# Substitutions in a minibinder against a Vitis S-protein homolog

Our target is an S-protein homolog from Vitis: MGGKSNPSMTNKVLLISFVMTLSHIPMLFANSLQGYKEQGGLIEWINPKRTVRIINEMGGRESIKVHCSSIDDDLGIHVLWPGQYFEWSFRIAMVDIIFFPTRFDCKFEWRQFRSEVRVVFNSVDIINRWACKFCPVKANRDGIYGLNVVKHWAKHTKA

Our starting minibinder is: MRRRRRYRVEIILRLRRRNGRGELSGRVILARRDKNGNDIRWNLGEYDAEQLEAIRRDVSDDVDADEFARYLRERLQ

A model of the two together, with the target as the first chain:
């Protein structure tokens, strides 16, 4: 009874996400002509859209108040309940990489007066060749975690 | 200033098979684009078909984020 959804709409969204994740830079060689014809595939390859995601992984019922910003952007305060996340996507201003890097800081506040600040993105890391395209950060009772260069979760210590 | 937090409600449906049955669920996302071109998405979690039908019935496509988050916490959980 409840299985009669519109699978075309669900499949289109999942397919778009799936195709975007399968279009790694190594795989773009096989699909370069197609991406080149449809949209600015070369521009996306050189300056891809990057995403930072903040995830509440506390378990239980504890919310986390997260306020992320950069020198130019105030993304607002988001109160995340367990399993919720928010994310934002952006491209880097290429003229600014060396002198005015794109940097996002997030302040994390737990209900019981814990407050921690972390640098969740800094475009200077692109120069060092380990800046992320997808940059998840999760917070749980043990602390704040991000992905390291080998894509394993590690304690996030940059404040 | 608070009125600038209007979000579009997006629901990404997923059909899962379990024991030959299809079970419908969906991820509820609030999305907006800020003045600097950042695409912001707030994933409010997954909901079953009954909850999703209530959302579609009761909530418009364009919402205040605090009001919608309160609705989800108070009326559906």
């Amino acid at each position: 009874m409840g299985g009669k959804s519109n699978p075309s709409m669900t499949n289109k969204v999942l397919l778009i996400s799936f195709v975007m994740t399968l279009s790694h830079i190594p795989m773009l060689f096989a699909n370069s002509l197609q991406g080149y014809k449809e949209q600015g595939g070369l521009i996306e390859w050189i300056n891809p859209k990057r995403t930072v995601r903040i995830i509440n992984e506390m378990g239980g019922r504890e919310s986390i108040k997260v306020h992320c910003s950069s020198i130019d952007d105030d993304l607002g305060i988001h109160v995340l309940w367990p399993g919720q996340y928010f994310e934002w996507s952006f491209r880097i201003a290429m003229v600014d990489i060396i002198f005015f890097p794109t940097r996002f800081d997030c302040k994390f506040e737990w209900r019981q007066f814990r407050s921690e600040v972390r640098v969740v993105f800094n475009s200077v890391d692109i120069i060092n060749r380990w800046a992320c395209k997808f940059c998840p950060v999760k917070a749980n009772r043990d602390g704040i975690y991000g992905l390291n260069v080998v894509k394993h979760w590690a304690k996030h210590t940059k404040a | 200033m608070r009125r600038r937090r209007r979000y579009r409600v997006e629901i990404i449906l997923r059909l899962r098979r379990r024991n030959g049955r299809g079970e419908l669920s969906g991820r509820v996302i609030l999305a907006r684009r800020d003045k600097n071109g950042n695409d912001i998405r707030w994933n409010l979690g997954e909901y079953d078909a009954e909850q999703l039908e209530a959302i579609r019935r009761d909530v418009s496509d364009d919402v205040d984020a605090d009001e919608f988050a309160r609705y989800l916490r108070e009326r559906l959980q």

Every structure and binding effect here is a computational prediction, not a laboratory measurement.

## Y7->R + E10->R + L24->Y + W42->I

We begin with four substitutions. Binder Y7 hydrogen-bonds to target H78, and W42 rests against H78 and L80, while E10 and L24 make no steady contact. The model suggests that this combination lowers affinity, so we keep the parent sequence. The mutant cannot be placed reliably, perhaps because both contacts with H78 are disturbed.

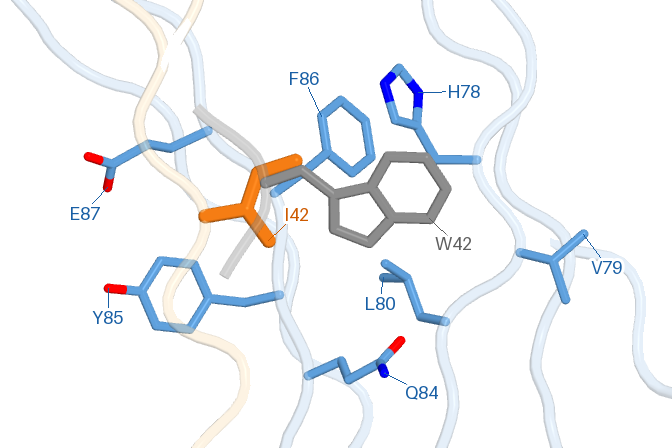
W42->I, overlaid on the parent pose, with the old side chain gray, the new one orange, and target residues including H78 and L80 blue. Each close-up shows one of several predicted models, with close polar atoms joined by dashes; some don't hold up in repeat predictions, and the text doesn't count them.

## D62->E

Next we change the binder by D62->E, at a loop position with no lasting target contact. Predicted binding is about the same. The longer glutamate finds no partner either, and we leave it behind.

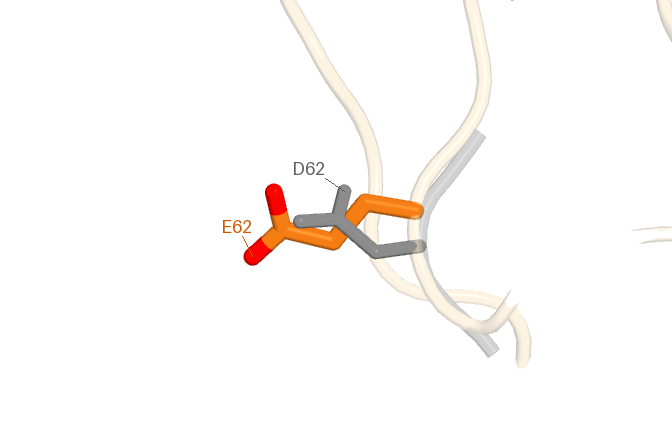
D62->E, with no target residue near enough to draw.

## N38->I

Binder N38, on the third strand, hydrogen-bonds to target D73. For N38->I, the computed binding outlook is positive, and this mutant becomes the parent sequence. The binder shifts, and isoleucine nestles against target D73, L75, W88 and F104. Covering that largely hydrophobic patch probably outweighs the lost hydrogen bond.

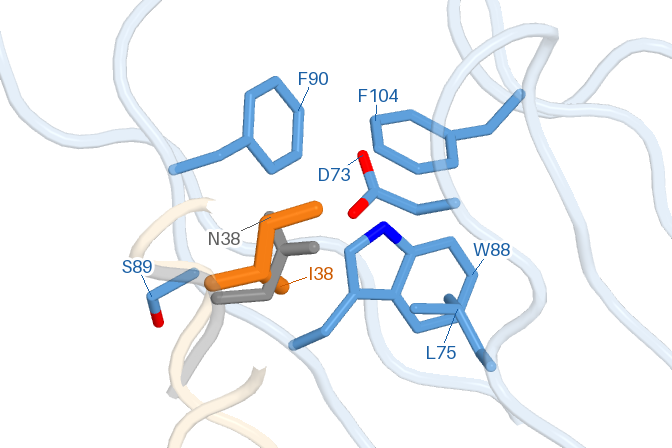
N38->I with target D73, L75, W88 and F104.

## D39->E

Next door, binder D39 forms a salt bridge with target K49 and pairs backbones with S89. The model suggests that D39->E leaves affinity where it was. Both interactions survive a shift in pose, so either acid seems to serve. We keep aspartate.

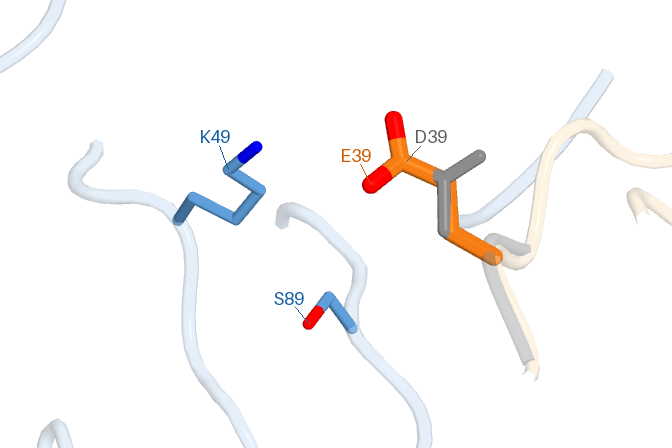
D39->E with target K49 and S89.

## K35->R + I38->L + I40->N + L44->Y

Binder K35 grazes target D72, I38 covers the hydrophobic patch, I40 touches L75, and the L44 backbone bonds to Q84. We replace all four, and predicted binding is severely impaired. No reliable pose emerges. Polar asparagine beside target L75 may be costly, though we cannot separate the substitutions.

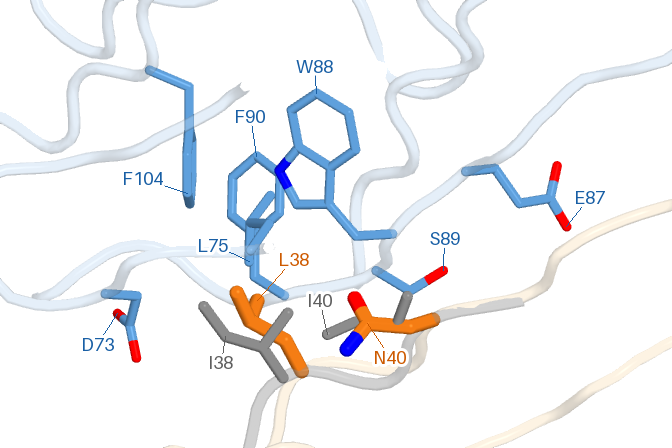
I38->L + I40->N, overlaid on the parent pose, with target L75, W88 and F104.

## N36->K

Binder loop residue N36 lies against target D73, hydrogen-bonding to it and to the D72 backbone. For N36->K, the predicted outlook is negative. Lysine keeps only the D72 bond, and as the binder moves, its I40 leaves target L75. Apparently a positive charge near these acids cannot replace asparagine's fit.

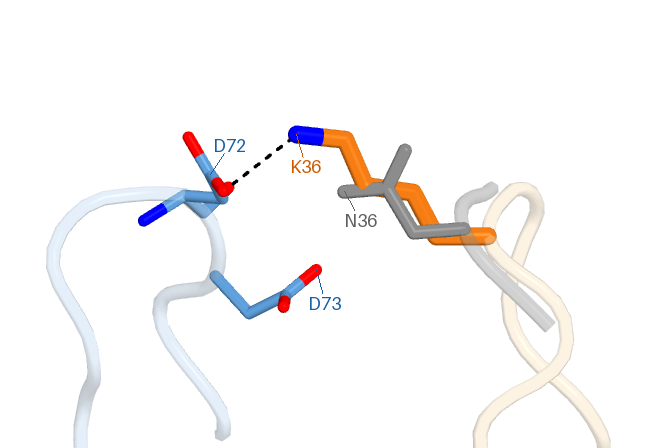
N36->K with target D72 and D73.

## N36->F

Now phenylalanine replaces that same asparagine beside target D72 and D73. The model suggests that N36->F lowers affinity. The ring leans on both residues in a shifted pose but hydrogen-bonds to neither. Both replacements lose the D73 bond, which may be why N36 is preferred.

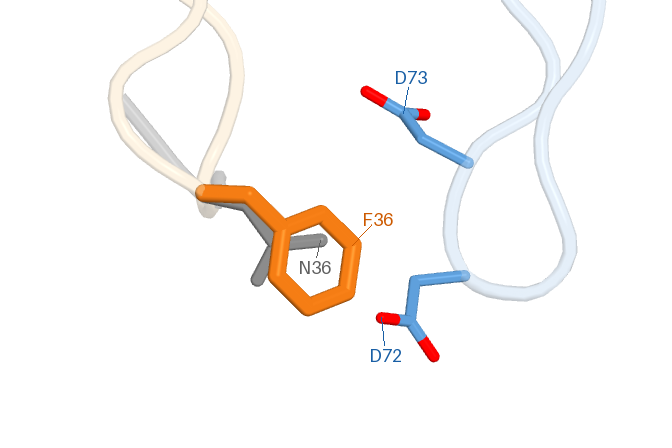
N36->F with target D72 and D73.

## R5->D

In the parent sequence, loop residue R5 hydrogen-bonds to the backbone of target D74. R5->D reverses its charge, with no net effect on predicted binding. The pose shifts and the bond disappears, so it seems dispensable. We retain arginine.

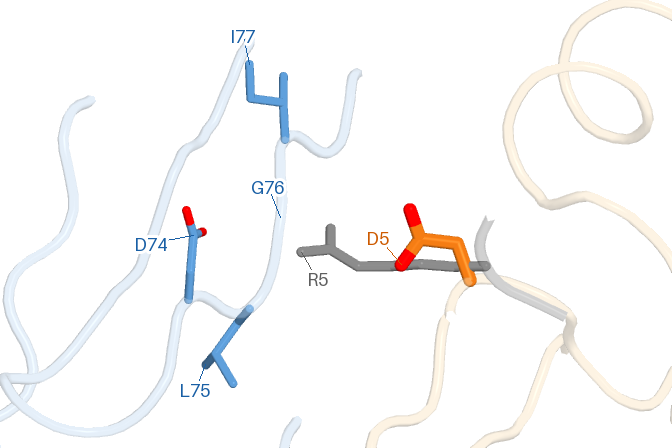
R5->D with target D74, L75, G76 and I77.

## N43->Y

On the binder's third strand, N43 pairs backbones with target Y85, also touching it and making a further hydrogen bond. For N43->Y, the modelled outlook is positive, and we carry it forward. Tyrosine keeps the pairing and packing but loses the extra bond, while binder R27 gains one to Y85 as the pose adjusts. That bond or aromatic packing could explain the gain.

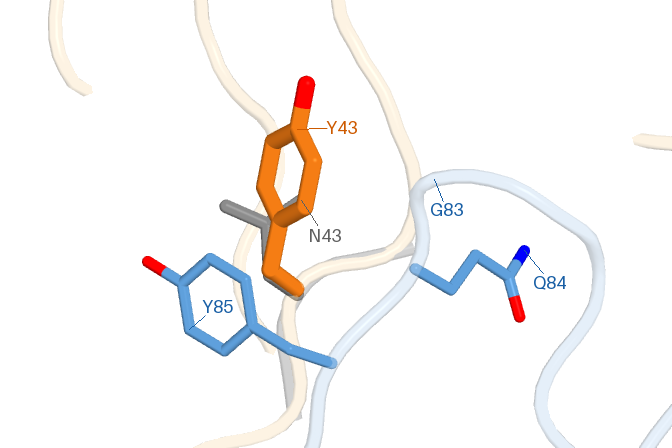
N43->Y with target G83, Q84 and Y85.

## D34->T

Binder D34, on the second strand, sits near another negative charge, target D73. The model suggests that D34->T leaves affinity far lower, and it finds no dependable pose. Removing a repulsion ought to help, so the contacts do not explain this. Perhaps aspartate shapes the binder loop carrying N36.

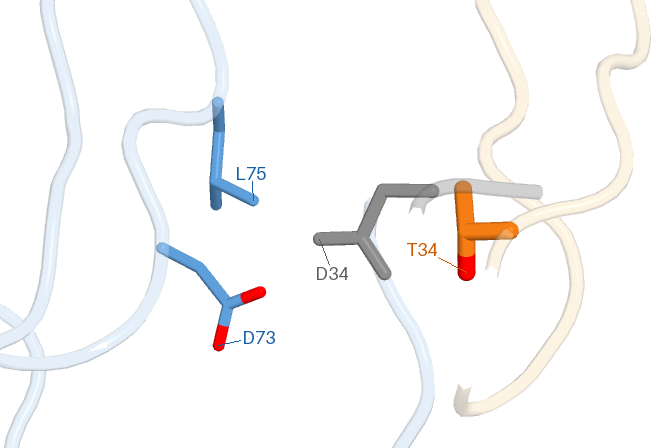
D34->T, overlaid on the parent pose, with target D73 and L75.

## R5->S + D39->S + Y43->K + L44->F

**WHAT THE TASK ASKS**:
The material is to be reproduced verbatim, and no picture may appear in the copy.

**EXERCISE ANSWER**:
# Substitutions in a minibinder against a Vitis S-protein homolog

Our target is an S-protein homolog from Vitis: MGGKSNPSMTNKVLLISFVMTLSHIPMLFANSLQGYKEQGGLIEWINPKRTVRIINEMGGRESIKVHCSSIDDDLGIHVLWPGQYFEWSFRIAMVDIIFFPTRFDCKFEWRQFRSEVRVVFNSVDIINRWACKFCPVKANRDGIYGLNVVKHWAKHTKA

Our starting minibinder is: MRRRRRYRVEIILRLRRRNGRGELSGRVILARRDKNGNDIRWNLGEYDAEQLEAIRRDVSDDVDADEFARYLRERLQ

A model of the two together, with the target as the first chain:
């Protein structure tokens, strides 16, 4: 009874996400002509859209108040309940990489007066060749975690 | 200033098979684009078909984020 959804709409969204994740830079060689014809595939390859995601992984019922910003952007305060996340996507201003890097800081506040600040993105890391395209950060009772260069979760210590 | 937090409600449906049955669920996302071109998405979690039908019935496509988050916490959980 409840299985009669519109699978075309669900499949289109999942397919778009799936195709975007399968279009790694190594795989773009096989699909370069197609991406080149449809949209600015070369521009996306050189300056891809990057995403930072903040995830509440506390378990239980504890919310986390997260306020992320950069020198130019105030993304607002988001109160995340367990399993919720928010994310934002952006491209880097290429003229600014060396002198005015794109940097996002997030302040994390737990209900019981814990407050921690972390640098969740800094475009200077692109120069060092380990800046992320997808940059998840999760917070749980043990602390704040991000992905390291080998894509394993590690304690996030940059404040 | 608070009125600038209007979000579009997006629901990404997923059909899962379990024991030959299809079970419908969906991820509820609030999305907006800020003045600097950042695409912001707030994933409010997954909901079953009954909850999703209530959302579609009761909530418009364009919402205040605090009001919608309160609705989800108070009326559906």
């Amino acid at each position: 009874m409840g299985g009669k959804s519109n699978p075309s709409m669900t499949n289109k969204v999942l397919l778009i996400s799936f195709v975007m994740t399968l279009s790694h830079i190594p795989m773009l060689f096989a699909n370069s002509l197609q991406g080149y014809k449809e949209q600015g595939g070369l521009i996306e390859w050189i300056n891809p859209k990057r995403t930072v995601r903040i995830i509440n992984e506390m378990g239980g019922r504890e919310s986390i108040k997260v306020h992320c910003s950069s020198i130019d952007d105030d993304l607002g305060i988001h109160v995340l309940w367990p399993g919720q996340y928010f994310e934002w996507s952006f491209r880097i201003a290429m003229v600014d990489i060396i002198f005015f890097p794109t940097r996002f800081d997030c302040k994390f506040e737990w209900r019981q007066f814990r407050s921690e600040v972390r640098v969740v993105f800094n475009s200077v890391d692109i120069i060092n060749r380990w800046a992320c395209k997808f940059c998840p950060v999760k917070a749980n009772r043990d602390g704040i975690y991000g992905l390291n260069v080998v894509k394993h979760w590690a304690k996030h210590t940059k404040a | 200033m608070r009125r600038r937090r209007r979000y579009r409600v997006e629901i990404i449906l997923r059909l899962r098979r379990r024991n030959g049955r299809g079970e419908l669920s969906g991820r509820v996302i609030l999305a907006r684009r800020d003045k600097n071109g950042n695409d912001i998405r707030w994933n409010l979690g997954e909901y079953d078909a009954e909850q999703l039908e209530a959302i579609r019935r009761d909530v418009s496509d364009d919402v205040d984020a605090d009001e919608f988050a309160r609705y989800l916490r108070e009326r559906l959980q």

Every structure and binding effect here is a computational prediction, not a laboratory measurement.

## Y7->R + E10->R + L24->Y + W42->I

We begin with four substitutions. Binder Y7 hydrogen-bonds to target H78, and W42 rests against H78 and L80, while E10 and L24 make no steady contact. The model suggests that this combination lowers affinity, so we keep the parent sequence. The mutant cannot be placed reliably, perhaps because both contacts with H78 are disturbed.

W42->I, overlaid on the parent pose, with the old side chain gray, the new one orange, and target residues including H78 and L80 blue. Each close-up shows one of several predicted models, with close polar atoms joined by dashes; some don't hold up in repeat predictions, and the text doesn't count them.

## D62->E

Next we change the binder by D62->E, at a loop position with no lasting target contact. Predicted binding is about the same. The longer glutamate finds no partner either, and we leave it behind.

D62->E, with no target residue near enough to draw.

## N38->I

Binder N38, on the third strand, hydrogen-bonds to target D73. For N38->I, the computed binding outlook is positive, and this mutant becomes the parent sequence. The binder shifts, and isoleucine nestles against target D73, L75, W88 and F104. Covering that largely hydrophobic patch probably outweighs the lost hydrogen bond.

N38->I with target D73, L75, W88 and F104.

## D39->E

Next door, binder D39 forms a salt bridge with target K49 and pairs backbones with S89. The model suggests that D39->E leaves affinity where it was. Both interactions survive a shift in pose, so either acid seems to serve. We keep aspartate.

D39->E with target K49 and S89.

## K35->R + I38->L + I40->N + L44->Y

Binder K35 grazes target D72, I38 covers the hydrophobic patch, I40 touches L75, and the L44 backbone bonds to Q84. We replace all four, and predicted binding is severely impaired. No reliable pose emerges. Polar asparagine beside target L75 may be costly, though we cannot separate the substitutions.

I38->L + I40->N, overlaid on the parent pose, with target L75, W88 and F104.

## N36->K

Binder loop residue N36 lies against target D73, hydrogen-bonding to it and to the D72 backbone. For N36->K, the predicted outlook is negative. Lysine keeps only the D72 bond, and as the binder moves, its I40 leaves target L75. Apparently a positive charge near these acids cannot replace asparagine's fit.

N36->K with target D72 and D73.

## N36->F

Now phenylalanine replaces that same asparagine beside target D72 and D73. The model suggests that N36->F lowers affinity. The ring leans on both residues in a shifted pose but hydrogen-bonds to neither. Both replacements lose the D73 bond, which may be why N36 is preferred.

N36->F with target D72 and D73.

## R5->D

In the parent sequence, loop residue R5 hydrogen-bonds to the backbone of target D74. R5->D reverses its charge, with no net effect on predicted binding. The pose shifts and the bond disappears, so it seems dispensable. We retain arginine.

R5->D with target D74, L75, G76 and I77.

## N43->Y

On the binder's third strand, N43 pairs backbones with target Y85, also touching it and making a further hydrogen bond. For N43->Y, the modelled outlook is positive, and we carry it forward. Tyrosine keeps the pairing and packing but loses the extra bond, while binder R27 gains one to Y85 as the pose adjusts. That bond or aromatic packing could explain the gain.

N43->Y with target G83, Q84 and Y85.

## D34->T

Binder D34, on the second strand, sits near another negative charge, target D73. The model suggests that D34->T leaves affinity far lower, and it finds no dependable pose. Removing a repulsion ought to help, so the contacts do not explain this. Perhaps aspartate shapes the binder loop carrying N36.

D34->T, overlaid on the parent pose, with target D73 and L75.

## R5->S + D39->S + Y43->K + L44->F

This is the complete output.